**Exercise instructions**
The answer must consist only of the lines in the records below from the line with "H107L near target" to the line with "## Step 3: R54S, F102L, R105G", both included, copied word for word with every picture left out.

**Working data**
________________
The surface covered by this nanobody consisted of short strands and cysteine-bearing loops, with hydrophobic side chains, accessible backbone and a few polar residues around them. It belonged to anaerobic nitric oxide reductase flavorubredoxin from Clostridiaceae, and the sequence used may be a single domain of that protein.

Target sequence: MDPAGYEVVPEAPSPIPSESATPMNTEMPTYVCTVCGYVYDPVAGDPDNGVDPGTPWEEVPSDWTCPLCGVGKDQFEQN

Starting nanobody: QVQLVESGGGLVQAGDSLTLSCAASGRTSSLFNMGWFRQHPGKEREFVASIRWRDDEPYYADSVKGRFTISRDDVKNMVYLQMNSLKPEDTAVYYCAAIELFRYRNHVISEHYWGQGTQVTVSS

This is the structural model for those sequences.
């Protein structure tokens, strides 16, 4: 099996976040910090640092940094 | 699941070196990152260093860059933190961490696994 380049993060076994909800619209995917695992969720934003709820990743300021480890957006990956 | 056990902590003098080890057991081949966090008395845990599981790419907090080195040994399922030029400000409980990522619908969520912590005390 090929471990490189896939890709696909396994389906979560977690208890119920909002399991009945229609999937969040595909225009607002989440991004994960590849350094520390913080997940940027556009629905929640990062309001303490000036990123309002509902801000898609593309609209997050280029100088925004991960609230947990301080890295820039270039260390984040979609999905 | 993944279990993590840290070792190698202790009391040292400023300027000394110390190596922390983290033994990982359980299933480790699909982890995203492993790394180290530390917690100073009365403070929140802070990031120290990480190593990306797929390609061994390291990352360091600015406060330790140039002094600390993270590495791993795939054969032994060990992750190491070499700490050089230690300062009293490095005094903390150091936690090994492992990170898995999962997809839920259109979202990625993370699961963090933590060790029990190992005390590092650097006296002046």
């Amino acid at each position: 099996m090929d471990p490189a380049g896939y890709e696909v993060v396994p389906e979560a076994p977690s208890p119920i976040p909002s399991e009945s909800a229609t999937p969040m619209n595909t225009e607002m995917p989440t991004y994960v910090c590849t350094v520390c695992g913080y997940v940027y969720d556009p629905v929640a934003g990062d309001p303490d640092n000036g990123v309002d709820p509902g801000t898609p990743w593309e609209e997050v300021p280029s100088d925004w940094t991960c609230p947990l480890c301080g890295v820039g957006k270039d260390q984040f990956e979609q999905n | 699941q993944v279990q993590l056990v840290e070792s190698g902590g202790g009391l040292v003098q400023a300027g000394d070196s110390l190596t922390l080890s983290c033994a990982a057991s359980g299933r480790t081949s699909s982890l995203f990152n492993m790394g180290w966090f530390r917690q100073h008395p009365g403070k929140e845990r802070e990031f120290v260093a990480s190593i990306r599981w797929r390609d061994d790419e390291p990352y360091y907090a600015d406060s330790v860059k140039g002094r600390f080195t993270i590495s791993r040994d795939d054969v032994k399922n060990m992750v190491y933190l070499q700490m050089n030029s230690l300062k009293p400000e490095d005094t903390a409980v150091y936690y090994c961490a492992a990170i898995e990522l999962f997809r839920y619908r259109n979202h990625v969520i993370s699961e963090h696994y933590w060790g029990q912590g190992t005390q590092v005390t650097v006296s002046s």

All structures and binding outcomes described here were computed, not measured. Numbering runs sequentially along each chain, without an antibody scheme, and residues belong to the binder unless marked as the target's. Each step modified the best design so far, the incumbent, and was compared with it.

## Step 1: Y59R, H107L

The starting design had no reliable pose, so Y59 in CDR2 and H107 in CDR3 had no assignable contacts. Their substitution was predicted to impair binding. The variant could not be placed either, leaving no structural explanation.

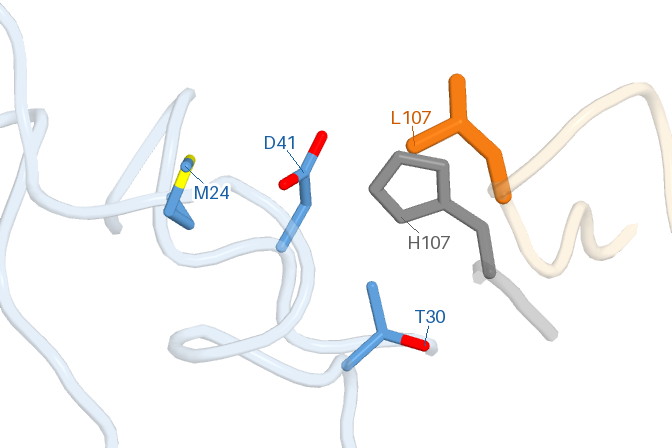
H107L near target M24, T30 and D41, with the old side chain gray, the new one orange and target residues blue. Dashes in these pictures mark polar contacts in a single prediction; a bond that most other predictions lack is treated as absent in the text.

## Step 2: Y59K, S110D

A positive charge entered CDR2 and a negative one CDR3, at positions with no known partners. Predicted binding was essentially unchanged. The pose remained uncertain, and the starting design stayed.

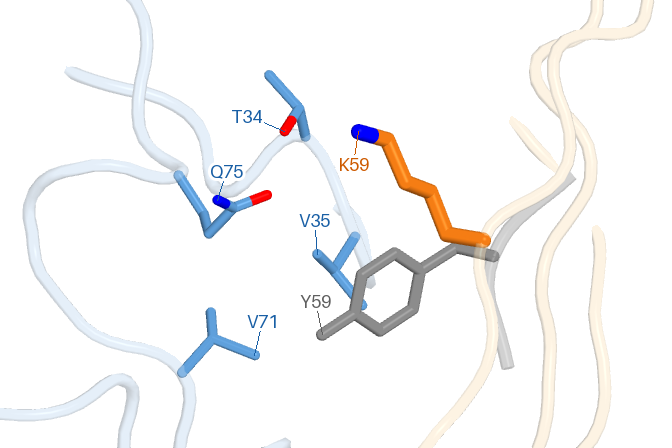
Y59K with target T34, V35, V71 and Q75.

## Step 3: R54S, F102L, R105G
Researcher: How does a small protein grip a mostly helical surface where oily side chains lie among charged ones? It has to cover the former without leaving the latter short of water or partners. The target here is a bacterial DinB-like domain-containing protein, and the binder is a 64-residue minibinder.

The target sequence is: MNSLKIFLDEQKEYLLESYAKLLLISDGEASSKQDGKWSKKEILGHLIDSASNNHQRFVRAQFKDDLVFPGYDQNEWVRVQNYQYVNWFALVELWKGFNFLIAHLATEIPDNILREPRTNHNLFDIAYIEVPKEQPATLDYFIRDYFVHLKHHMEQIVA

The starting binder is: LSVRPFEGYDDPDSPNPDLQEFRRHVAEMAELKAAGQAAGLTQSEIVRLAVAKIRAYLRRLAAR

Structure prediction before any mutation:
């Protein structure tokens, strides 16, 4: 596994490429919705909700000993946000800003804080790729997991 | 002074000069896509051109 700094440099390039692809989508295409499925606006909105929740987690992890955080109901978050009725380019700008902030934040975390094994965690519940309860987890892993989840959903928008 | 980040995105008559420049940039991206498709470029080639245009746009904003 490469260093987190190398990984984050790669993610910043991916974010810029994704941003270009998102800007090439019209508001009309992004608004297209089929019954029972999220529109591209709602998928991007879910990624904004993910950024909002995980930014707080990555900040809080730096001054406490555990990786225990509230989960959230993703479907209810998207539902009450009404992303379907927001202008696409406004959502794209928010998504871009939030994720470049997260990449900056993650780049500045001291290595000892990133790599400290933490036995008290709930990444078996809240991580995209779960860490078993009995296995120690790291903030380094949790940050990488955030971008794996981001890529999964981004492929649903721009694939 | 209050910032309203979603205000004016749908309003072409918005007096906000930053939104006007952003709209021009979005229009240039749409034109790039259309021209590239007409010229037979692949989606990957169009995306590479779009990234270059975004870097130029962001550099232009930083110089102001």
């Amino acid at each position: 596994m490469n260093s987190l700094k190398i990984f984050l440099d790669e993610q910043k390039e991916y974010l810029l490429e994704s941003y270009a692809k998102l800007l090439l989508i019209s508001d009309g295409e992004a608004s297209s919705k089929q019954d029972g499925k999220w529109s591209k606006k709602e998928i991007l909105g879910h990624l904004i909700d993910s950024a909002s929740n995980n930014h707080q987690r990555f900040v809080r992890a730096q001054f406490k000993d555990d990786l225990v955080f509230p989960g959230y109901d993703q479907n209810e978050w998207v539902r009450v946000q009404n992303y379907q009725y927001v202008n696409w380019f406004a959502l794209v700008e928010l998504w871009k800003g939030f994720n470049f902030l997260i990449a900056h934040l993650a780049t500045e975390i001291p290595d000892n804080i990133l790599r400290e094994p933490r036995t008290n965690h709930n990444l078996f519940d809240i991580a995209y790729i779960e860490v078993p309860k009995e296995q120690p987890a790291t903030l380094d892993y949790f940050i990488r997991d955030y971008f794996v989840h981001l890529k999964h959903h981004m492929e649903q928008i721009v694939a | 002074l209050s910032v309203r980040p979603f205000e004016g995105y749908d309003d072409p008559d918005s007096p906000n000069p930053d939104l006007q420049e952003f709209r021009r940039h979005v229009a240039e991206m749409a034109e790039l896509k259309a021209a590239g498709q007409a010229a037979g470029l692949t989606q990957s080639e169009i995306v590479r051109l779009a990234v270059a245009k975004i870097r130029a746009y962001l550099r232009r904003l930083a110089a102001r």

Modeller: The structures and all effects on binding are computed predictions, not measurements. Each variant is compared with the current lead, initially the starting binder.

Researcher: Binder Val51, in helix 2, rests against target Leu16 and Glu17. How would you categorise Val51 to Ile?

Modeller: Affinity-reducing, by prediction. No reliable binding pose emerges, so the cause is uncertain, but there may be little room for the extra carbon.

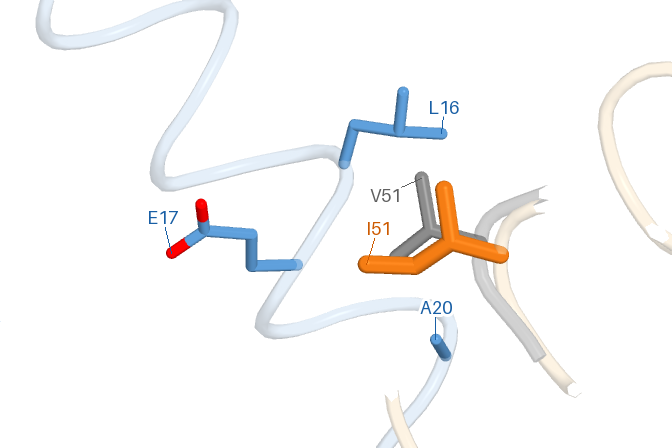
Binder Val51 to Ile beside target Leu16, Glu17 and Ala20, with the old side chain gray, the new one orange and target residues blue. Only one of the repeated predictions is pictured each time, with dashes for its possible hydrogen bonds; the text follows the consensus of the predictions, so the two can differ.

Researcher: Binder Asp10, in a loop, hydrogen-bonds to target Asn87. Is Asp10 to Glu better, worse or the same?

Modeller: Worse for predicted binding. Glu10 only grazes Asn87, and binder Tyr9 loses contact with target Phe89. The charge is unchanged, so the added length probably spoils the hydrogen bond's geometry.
________________
**Exercise output**
H107L near target M24, T30 and D41, with the old side chain gray, the new one orange and target residues blue. Dashes in these pictures mark polar contacts in a single prediction; a bond that most other predictions lack is treated as absent in the text.

## Step 2: Y59K, S110D

A positive charge entered CDR2 and a negative one CDR3, at positions with no known partners. Predicted binding was essentially unchanged. The pose remained uncertain, and the starting design stayed.

Y59K with target T34, V35, V71 and Q75.

## Step 3: R54S, F102L, R105G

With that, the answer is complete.